Exercise data:
•••

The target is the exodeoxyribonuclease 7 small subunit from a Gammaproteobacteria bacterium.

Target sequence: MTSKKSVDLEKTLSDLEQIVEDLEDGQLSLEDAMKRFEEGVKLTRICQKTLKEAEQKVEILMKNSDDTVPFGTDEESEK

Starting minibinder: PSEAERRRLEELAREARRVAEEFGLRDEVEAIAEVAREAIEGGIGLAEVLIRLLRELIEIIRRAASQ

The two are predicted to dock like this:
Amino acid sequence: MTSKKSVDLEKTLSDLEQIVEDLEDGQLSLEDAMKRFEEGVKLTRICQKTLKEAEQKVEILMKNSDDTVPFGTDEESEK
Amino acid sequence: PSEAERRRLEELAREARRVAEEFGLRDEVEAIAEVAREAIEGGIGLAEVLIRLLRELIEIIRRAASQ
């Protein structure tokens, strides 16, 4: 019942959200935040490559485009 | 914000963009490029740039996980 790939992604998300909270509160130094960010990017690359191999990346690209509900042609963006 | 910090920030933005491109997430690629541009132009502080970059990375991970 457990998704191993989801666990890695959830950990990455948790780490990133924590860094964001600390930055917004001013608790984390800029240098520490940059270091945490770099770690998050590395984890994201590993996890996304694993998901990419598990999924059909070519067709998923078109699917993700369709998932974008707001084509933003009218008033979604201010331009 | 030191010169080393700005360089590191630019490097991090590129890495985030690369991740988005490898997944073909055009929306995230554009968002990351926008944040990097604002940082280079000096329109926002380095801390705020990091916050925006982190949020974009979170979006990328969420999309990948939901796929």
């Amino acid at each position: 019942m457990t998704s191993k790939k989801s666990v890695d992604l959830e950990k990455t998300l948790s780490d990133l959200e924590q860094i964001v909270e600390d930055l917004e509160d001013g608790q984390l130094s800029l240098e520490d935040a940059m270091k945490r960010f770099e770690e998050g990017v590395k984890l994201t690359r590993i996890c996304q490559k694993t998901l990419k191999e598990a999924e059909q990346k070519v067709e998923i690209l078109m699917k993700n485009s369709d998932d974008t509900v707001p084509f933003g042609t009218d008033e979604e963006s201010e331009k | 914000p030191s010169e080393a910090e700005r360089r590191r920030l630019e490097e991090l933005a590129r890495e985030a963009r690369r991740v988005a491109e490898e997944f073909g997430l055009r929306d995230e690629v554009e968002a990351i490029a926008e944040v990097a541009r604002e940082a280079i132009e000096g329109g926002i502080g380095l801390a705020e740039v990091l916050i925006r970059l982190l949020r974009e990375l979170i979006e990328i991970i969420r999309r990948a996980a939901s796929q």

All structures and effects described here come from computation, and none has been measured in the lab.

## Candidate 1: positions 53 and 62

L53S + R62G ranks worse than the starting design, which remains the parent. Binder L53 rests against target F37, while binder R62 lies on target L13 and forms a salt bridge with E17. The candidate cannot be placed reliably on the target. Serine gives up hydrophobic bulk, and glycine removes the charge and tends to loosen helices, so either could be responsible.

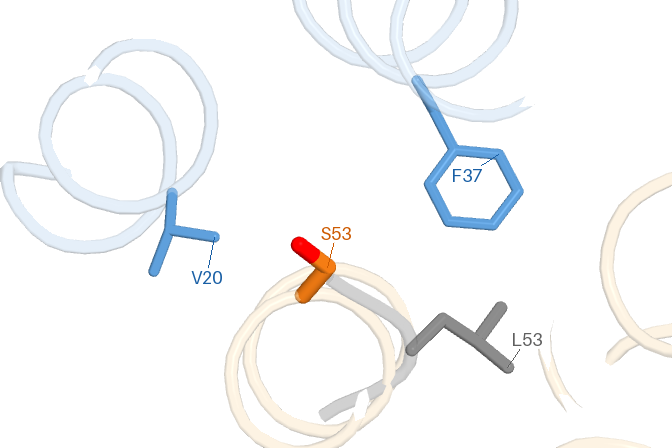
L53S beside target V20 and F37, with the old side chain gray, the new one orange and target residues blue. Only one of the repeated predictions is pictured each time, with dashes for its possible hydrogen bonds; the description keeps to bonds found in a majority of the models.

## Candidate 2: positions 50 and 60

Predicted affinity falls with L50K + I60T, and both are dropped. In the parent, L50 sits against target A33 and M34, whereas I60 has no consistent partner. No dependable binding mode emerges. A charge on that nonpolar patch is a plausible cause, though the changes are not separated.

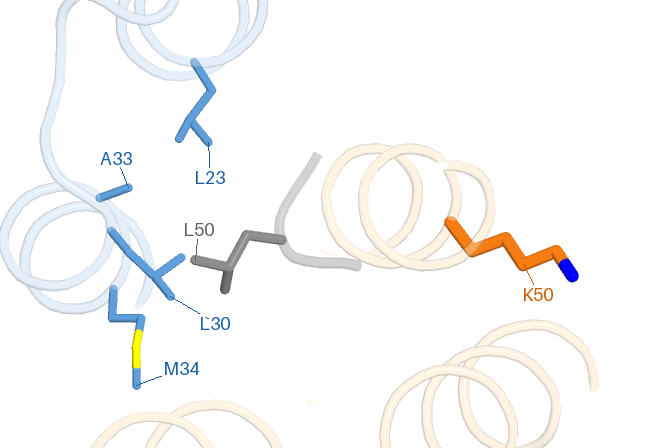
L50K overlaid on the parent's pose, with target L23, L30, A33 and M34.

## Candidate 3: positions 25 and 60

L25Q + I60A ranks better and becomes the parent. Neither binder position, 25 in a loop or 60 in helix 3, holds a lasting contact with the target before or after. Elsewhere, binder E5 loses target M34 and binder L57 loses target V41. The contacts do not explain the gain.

•••

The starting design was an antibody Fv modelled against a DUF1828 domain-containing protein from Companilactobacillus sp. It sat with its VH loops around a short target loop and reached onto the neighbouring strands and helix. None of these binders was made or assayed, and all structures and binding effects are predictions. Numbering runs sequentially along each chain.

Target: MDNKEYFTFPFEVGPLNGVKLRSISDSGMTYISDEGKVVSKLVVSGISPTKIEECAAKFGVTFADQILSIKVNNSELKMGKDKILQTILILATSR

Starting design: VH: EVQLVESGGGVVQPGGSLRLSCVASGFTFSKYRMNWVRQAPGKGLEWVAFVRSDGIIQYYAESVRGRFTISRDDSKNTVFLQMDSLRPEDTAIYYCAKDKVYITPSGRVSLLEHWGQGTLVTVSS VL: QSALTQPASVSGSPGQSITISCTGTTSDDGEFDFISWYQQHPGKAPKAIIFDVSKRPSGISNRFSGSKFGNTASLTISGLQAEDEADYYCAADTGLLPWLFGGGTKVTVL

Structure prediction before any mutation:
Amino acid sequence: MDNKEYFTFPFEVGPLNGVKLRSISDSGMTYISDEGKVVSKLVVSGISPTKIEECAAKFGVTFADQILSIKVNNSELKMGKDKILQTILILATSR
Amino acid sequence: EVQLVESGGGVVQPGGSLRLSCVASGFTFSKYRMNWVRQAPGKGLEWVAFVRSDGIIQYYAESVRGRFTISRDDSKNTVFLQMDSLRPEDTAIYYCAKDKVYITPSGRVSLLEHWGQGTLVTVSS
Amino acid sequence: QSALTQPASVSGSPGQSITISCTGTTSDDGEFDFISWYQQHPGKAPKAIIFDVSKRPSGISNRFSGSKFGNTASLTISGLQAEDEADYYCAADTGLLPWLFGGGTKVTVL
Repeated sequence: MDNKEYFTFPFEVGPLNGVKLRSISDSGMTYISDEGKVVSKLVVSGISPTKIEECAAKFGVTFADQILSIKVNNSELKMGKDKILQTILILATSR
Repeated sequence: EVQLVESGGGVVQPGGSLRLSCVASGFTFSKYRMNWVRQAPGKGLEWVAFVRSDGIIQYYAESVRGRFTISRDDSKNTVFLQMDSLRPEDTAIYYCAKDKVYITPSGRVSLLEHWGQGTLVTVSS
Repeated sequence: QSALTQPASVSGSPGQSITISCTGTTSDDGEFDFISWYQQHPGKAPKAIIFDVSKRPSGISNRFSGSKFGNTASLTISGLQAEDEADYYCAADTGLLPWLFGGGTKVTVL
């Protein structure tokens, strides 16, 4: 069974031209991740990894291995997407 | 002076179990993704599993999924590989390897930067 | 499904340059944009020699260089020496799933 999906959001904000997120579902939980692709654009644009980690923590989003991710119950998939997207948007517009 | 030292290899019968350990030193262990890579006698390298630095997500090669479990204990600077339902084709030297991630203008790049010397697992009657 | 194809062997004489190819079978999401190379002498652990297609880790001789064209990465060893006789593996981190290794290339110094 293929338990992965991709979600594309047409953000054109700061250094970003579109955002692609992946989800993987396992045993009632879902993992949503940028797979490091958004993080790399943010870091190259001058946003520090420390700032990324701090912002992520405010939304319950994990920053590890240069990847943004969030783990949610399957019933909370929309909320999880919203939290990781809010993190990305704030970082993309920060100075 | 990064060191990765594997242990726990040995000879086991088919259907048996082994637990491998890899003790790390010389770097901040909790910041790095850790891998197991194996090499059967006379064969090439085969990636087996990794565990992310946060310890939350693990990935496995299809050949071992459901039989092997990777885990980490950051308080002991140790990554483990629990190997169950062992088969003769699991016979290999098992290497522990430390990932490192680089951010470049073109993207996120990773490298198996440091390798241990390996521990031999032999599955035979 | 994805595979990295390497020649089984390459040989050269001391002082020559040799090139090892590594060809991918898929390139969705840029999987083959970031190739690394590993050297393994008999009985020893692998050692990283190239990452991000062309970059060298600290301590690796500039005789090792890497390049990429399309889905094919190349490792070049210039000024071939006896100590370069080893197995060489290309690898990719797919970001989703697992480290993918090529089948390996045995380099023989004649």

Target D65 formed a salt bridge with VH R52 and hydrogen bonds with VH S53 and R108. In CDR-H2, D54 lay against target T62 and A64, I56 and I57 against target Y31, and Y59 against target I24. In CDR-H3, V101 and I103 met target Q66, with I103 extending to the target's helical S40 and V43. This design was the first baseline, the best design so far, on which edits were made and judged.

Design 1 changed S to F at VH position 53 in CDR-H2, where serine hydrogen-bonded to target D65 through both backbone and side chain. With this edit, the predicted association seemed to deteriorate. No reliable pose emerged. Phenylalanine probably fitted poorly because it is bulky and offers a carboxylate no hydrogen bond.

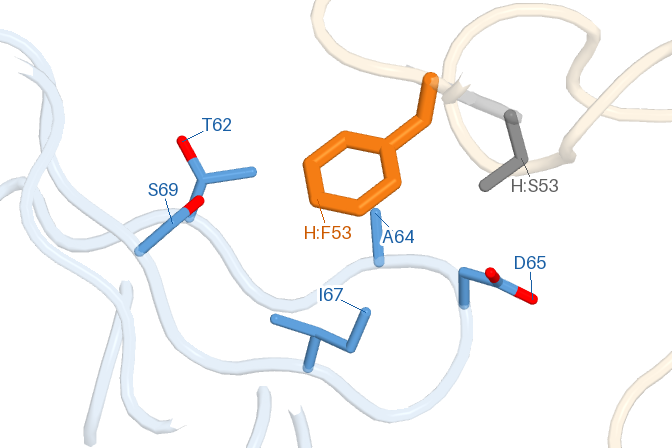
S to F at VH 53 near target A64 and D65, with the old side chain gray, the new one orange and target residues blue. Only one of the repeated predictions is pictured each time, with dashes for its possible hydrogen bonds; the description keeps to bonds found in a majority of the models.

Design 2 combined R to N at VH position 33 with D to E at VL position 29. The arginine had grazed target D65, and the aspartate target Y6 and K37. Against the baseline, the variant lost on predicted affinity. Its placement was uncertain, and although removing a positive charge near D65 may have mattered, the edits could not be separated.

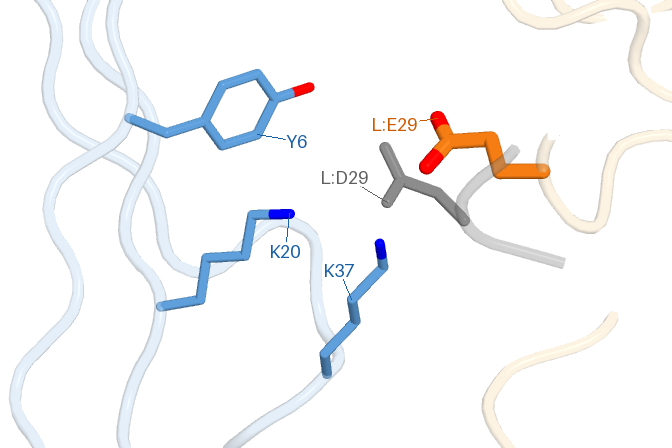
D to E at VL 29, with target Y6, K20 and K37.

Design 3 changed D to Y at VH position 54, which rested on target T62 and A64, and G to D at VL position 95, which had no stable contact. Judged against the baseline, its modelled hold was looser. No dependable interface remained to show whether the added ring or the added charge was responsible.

•••

Your assignment:
Where does the string "found" occur in the data above? Copy every line that holds it.

Response area:
L53S beside target V20 and F37, with the old side chain gray, the new one orange and target residues blue. Only one of the repeated predictions is pictured each time, with dashes for its possible hydrogen bonds; the description keeps to bonds found in a majority of the models.
S to F at VH 53 near target A64 and D65, with the old side chain gray, the new one orange and target residues blue. Only one of the repeated predictions is pictured each time, with dashes for its possible hydrogen bonds; the description keeps to bonds found in a majority of the models.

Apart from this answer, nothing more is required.